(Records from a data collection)
****
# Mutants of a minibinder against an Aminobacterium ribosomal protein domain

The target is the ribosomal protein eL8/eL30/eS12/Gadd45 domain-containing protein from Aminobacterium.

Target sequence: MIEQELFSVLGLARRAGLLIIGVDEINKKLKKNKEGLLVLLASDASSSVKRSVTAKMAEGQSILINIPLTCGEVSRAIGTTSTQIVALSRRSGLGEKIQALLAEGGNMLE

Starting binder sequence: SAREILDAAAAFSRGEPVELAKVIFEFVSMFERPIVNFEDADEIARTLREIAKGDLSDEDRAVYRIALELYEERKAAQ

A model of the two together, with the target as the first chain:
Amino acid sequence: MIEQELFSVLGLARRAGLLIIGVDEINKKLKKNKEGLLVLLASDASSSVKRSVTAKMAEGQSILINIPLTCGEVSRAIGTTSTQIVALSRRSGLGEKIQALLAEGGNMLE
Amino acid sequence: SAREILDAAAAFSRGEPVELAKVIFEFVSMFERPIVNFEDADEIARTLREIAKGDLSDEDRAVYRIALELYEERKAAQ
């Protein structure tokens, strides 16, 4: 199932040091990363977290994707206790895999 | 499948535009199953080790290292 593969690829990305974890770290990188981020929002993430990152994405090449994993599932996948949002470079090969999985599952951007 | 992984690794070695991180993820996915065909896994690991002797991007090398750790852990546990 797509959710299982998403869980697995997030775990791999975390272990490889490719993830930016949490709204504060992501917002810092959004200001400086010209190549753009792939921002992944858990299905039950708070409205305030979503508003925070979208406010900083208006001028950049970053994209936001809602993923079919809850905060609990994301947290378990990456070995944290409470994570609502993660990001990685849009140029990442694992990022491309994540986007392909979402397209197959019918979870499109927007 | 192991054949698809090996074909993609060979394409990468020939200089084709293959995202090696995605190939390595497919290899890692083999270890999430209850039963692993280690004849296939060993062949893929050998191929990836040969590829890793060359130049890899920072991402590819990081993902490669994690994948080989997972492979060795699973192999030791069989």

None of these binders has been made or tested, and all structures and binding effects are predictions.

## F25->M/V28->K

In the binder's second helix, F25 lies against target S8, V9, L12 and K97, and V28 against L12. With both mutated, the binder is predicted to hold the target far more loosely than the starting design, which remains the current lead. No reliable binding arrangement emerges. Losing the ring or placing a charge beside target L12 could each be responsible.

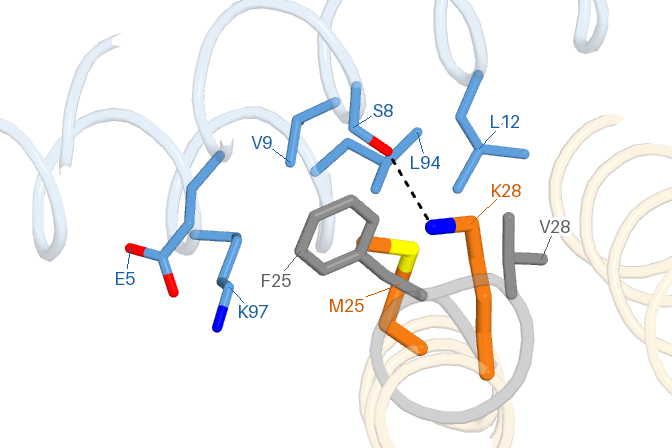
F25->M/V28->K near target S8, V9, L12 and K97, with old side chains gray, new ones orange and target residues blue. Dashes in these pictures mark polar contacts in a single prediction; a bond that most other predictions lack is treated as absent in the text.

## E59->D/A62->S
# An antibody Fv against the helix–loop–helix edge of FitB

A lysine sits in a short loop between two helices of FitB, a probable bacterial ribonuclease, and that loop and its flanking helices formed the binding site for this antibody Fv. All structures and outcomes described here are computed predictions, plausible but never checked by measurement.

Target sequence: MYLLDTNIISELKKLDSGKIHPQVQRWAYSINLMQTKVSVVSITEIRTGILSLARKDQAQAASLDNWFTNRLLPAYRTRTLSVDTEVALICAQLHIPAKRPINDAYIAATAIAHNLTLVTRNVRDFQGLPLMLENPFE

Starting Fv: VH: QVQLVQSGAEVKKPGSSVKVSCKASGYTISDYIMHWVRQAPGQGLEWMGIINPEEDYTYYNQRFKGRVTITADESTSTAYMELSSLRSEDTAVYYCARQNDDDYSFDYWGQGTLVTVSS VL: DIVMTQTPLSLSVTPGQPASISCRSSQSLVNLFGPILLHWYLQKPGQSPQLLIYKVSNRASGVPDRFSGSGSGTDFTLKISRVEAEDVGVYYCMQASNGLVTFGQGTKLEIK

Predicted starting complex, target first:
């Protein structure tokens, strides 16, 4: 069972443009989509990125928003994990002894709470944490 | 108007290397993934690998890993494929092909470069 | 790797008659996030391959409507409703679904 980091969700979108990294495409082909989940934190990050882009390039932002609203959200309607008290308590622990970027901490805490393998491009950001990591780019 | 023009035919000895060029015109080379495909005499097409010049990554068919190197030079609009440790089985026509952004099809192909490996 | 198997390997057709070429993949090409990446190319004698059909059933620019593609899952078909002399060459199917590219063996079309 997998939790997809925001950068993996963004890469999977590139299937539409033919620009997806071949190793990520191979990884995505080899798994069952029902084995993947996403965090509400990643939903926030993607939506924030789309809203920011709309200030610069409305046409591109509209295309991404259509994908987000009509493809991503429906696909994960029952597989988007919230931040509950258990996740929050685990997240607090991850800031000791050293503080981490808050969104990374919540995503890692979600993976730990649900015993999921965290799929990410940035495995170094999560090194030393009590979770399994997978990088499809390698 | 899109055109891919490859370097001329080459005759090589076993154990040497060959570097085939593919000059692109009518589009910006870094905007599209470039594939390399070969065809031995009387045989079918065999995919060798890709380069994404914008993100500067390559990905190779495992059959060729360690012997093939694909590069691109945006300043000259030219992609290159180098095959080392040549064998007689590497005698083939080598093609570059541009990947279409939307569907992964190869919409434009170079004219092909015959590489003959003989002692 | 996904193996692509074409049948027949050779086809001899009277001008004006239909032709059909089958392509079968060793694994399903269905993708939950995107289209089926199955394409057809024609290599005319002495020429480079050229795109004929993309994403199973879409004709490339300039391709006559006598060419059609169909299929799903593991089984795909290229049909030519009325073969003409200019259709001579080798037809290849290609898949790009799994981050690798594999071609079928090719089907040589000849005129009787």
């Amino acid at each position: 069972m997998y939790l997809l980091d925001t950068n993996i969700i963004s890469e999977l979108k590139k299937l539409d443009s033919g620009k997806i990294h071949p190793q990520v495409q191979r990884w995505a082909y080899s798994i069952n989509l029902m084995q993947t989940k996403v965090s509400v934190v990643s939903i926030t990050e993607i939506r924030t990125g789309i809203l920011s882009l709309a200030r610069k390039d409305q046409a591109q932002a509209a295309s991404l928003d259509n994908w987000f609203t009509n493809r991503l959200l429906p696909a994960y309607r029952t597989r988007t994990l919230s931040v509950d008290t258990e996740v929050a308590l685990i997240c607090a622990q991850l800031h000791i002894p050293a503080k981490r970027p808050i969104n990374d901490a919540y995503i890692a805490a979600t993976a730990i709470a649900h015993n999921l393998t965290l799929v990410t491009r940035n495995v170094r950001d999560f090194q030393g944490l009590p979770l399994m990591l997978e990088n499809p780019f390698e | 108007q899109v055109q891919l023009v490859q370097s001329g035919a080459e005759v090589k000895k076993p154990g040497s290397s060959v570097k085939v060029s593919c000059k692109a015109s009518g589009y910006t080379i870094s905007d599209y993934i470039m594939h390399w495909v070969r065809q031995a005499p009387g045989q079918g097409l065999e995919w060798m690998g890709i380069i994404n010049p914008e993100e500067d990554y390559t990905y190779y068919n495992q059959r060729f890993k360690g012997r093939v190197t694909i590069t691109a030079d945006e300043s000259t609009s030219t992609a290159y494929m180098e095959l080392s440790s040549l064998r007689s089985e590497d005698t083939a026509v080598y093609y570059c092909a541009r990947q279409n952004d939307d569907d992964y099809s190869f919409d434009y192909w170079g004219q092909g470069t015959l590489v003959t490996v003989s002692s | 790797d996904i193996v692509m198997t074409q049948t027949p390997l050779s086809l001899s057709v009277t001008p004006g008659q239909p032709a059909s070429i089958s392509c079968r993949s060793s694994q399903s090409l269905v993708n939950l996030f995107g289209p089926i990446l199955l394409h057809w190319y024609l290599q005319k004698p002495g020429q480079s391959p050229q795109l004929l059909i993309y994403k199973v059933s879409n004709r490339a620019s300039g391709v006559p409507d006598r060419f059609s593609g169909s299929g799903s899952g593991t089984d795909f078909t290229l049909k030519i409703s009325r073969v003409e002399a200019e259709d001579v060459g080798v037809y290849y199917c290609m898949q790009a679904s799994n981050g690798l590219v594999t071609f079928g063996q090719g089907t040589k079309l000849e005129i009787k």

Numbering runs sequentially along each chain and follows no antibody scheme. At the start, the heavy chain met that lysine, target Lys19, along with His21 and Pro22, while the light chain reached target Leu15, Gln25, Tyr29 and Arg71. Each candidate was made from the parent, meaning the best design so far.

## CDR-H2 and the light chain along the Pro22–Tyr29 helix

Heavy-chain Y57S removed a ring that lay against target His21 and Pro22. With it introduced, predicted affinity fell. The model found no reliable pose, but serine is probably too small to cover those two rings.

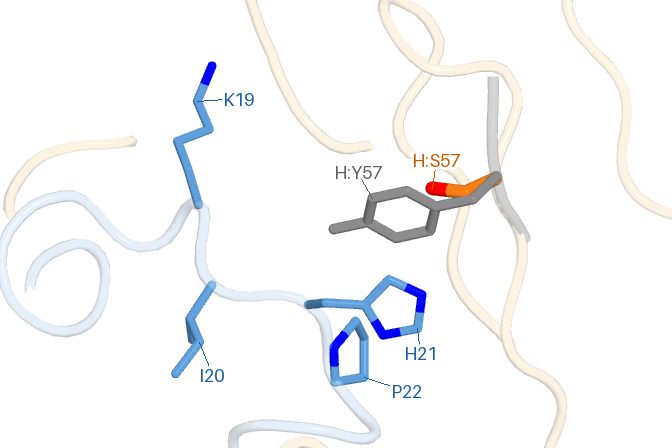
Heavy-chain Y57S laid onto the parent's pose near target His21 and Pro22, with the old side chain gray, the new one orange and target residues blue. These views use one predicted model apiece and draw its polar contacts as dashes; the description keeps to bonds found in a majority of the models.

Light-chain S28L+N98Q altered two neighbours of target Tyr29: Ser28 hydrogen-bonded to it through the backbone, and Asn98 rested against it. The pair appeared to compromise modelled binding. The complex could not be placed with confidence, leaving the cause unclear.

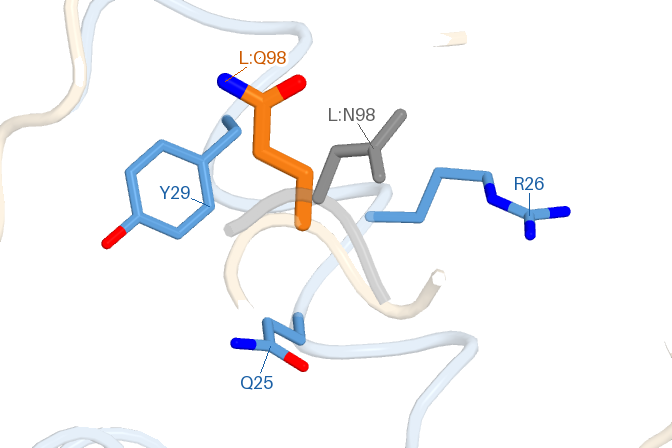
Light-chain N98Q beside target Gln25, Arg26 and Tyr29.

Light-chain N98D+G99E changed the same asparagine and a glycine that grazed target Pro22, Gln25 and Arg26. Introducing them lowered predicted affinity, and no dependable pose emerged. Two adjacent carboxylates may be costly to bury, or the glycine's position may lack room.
****
WORK REQUIRED:
Going through the lines above one by one, tally those with the word "beside" and give only the total.

SOLUTION TO THE PROBLEM:
2